2. Change something.
When I’m dealing with suicidal thoughts, it’s usually because I am overcome with self-hatred and I feel like I’ll never change into someone I actually like. And yeah, maybe I can’t change all the negative things about me overnight, but I can change something.
My favorite something to change is my hair. I dye my hair all the time, mostly just because it’s fun and I love trying on new colors, but I recently started keeping spare hair dye in the house just in case those dark feelings creep up. Then I can change something, I can prove to my brain that things can change, even if it’s just little things right now.

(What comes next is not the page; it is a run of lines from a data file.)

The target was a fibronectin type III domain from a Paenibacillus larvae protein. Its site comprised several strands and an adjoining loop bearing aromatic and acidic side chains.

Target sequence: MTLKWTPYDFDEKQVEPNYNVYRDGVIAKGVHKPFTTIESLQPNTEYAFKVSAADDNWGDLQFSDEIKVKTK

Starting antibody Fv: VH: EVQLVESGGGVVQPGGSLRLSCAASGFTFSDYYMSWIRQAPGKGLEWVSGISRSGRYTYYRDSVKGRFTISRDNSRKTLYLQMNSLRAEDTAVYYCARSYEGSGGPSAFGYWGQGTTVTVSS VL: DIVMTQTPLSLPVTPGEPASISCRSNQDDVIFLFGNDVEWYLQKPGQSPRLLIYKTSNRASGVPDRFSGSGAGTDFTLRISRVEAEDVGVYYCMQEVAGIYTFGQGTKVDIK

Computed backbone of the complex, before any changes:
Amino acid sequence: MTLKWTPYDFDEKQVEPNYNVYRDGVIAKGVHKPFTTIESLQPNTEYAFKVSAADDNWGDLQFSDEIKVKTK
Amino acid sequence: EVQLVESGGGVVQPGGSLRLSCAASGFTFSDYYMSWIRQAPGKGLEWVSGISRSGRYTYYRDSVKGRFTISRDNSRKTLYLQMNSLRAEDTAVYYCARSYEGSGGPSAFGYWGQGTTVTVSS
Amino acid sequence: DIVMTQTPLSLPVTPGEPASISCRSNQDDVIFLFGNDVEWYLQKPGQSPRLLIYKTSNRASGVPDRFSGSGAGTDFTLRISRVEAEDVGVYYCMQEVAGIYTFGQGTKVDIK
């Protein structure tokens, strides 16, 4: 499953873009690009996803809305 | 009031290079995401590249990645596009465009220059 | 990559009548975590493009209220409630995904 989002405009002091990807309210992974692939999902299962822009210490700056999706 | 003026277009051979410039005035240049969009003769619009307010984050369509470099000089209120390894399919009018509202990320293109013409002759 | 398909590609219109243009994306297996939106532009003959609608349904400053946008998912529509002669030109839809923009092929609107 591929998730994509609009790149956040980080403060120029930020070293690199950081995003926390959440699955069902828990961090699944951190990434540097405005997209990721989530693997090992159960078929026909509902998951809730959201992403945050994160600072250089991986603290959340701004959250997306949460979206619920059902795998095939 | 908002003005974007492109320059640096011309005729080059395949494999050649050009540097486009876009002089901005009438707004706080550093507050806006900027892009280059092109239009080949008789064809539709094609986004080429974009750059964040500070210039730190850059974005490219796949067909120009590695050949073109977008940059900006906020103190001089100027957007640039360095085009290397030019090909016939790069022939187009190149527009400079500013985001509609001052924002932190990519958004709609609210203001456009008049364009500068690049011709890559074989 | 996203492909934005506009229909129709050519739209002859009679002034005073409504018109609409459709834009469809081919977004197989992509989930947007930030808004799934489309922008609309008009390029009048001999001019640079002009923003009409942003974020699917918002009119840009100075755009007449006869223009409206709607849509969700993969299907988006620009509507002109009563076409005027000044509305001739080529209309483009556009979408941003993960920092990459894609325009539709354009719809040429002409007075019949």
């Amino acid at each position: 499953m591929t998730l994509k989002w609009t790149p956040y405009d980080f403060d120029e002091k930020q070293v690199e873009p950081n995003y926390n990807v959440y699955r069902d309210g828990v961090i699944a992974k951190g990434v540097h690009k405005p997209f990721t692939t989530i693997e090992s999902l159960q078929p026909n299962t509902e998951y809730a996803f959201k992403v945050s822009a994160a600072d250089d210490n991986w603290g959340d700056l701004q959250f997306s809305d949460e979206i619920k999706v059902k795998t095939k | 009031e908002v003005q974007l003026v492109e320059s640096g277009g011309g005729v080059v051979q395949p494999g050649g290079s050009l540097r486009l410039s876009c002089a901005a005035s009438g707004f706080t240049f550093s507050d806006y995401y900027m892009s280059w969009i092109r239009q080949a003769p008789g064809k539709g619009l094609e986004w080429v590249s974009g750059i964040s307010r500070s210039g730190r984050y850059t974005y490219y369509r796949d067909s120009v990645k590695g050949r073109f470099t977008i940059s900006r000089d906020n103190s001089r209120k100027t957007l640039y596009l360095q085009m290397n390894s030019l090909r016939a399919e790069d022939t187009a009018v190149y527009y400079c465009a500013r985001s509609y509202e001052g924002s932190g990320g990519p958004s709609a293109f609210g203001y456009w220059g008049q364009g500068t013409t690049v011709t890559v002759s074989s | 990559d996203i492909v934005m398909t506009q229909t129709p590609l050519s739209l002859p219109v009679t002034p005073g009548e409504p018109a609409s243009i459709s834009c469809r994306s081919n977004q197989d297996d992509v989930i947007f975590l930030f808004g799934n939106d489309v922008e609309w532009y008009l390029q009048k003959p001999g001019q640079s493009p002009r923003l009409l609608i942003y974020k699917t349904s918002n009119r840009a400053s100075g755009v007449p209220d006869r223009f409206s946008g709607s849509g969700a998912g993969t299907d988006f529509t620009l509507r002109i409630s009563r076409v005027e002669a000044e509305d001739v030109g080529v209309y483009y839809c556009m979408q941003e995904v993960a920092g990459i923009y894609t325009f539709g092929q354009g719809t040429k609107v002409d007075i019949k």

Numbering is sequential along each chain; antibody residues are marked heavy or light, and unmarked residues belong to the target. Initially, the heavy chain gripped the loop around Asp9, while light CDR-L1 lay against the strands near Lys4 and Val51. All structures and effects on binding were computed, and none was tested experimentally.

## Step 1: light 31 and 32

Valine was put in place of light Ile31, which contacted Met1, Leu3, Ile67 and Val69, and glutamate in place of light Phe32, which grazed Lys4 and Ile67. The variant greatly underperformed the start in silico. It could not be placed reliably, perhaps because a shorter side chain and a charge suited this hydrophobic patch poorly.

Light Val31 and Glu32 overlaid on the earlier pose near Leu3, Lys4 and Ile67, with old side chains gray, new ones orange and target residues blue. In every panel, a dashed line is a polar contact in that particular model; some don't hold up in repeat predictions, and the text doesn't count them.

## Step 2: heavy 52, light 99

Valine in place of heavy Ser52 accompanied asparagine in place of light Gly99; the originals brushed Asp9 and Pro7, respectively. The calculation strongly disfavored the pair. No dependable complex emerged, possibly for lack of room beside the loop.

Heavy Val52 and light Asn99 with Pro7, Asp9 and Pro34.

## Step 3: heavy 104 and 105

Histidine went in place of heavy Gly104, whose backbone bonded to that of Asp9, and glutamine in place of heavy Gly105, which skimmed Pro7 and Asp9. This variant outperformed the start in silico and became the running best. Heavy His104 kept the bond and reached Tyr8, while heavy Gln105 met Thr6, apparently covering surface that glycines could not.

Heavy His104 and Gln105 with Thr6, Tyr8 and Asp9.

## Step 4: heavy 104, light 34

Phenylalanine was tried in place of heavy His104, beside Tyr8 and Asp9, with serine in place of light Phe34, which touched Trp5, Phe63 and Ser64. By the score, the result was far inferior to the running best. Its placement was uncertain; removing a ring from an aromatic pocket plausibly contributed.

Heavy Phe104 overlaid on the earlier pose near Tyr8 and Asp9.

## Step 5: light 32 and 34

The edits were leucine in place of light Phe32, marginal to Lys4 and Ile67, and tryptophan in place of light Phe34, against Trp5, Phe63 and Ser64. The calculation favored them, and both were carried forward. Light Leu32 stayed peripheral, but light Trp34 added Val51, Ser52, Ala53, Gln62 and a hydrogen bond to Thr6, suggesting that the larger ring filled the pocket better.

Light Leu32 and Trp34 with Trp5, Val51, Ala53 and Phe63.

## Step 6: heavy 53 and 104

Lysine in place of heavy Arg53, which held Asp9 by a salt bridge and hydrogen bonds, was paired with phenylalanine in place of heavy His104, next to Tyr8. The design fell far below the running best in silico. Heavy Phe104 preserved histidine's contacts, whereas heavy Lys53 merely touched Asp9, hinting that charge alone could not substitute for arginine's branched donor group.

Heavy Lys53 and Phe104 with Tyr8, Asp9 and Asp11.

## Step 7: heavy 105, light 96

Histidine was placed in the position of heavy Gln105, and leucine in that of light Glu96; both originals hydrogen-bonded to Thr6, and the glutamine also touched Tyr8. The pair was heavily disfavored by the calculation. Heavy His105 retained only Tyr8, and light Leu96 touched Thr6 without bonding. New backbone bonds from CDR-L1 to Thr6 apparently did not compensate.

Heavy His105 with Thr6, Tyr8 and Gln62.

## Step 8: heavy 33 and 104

There are plenty of other things you can change if hair dye isn’t your thing. You can rearrange your room, get a tattoo, or even just change your phone background. Little changes really can make a difference. They won’t make all your problems disappear, but they can make things bearable enough for you to survive them.
3. Bake something.
So far, I’ve been talking mostly about having suicidal thoughts, but not necessarily wanting to act on those thoughts. That is typically my experience, but I know that isn’t the case for everyone. If you aren’t feeling particularly safe but you aren’t ready to go to the ER, try baking something. Baking requires you to follow several steps and then wait while the goodies are baking, and simply going through that process and giving yourself that time can help reduce the severity of your feelings. Just like with making a change, baking cookies won’t make everything better. But it can get you through. And anything that keeps you alive is a good thing.
4. Watch something funny.
I know this probably sounds overly simplistic, but laughing, even just a tiny little hard nose exhale laugh, can make such a difference when I’m in this mindset. The smallest reminder that I am more than this feeling is one of the best ways to keep myself safe and sane when dealing with suicidal thoughts. So put on that comedy special you’ve seen a million times, watch your favorite episode of your favorite sitcom, anything that has always made you laugh out loud, and remember that there are other feelings, even if you can’t feel them right now.
5. Write it out.
Just like how admitting that you’re having suicidal thoughts won’t make you act on them, neither will writing about them. In fact, writing about these things can actually help get the thoughts out of your head long enough for you to feel just a little bit better. Although, sometimes when I write about things, it just intensifies the feelings running around my head, but even then, I get a strong sense of validation from my writing.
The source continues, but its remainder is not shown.